• WORK REQUIRED: Restate word for word only the lines running from the one with "Problem: Loop residue" to the end of the data, both ends included. Omit any pictures.

• Data entries:
::::::::::

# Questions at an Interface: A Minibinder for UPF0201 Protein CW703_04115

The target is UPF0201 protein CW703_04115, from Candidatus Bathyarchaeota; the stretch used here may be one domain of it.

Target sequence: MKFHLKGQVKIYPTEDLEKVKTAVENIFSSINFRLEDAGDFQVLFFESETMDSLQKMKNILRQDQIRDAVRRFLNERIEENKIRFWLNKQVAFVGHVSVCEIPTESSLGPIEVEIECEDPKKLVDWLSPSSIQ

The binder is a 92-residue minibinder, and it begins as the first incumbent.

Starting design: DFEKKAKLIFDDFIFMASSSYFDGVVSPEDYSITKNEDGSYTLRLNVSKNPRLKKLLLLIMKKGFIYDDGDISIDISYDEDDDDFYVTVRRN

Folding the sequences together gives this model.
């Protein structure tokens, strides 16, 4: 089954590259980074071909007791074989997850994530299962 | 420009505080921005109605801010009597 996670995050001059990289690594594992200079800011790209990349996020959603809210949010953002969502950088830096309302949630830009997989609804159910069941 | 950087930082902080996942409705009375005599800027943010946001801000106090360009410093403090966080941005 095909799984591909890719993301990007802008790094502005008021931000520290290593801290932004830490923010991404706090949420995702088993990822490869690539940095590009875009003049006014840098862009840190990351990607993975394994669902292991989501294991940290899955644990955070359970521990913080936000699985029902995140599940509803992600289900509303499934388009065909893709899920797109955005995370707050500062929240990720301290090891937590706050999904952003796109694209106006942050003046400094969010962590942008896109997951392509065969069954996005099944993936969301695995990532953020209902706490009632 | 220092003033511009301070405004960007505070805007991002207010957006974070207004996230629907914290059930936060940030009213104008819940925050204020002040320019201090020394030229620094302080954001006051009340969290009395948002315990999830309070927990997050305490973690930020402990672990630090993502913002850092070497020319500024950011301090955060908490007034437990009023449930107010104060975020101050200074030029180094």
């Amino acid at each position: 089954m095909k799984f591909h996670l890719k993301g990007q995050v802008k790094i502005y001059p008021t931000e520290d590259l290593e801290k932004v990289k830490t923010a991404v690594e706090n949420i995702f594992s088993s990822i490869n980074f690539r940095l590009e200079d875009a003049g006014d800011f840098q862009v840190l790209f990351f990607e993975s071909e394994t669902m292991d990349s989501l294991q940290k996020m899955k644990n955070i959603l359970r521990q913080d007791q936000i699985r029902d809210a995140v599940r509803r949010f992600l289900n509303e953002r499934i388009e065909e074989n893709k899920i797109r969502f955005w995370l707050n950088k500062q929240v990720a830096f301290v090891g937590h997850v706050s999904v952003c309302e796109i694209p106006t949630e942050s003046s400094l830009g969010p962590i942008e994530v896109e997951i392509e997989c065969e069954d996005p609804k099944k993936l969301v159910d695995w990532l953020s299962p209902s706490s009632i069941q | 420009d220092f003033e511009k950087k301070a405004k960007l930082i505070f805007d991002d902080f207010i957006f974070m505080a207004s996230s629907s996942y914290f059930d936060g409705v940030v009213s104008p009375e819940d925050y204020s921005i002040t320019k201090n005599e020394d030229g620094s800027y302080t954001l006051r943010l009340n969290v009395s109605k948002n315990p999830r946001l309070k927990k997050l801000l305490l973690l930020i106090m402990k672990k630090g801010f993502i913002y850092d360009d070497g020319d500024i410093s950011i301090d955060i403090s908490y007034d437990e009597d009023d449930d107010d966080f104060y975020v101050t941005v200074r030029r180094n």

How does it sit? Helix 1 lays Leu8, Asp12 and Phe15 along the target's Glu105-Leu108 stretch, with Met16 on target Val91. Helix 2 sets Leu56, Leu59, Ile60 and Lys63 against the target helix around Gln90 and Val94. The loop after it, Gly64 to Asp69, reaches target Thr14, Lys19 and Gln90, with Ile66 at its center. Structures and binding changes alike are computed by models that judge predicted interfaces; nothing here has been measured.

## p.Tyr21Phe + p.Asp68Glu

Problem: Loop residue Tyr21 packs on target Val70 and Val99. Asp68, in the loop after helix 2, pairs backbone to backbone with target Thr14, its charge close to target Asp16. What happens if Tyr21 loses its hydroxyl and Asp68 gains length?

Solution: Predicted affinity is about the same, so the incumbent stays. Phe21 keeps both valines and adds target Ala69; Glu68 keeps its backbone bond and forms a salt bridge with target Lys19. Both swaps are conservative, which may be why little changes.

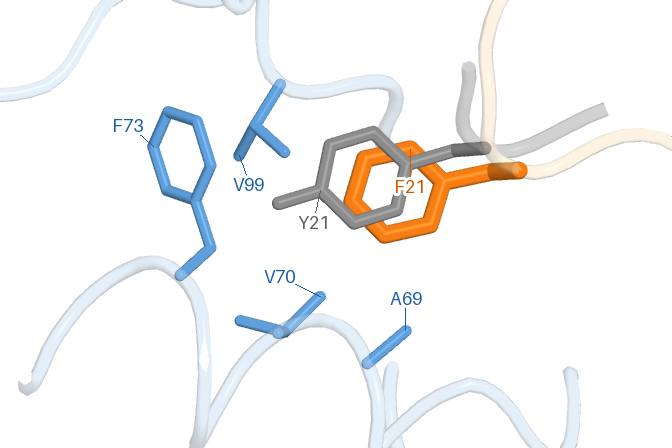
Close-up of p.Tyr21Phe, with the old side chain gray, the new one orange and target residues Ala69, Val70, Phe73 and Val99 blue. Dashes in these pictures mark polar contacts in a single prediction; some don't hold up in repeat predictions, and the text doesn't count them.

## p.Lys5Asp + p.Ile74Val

::::::::::

• RESPONSE TO THE EXERCISE:
Problem: Loop residue Tyr21 packs on target Val70 and Val99. Asp68, in the loop after helix 2, pairs backbone to backbone with target Thr14, its charge close to target Asp16. What happens if Tyr21 loses its hydroxyl and Asp68 gains length?

Solution: Predicted affinity is about the same, so the incumbent stays. Phe21 keeps both valines and adds target Ala69; Glu68 keeps its backbone bond and forms a salt bridge with target Lys19. Both swaps are conservative, which may be why little changes.

Close-up of p.Tyr21Phe, with the old side chain gray, the new one orange and target residues Ala69, Val70, Phe73 and Val99 blue. Dashes in these pictures mark polar contacts in a single prediction; some don't hold up in repeat predictions, and the text doesn't count them.

## p.Lys5Asp + p.Ile74Val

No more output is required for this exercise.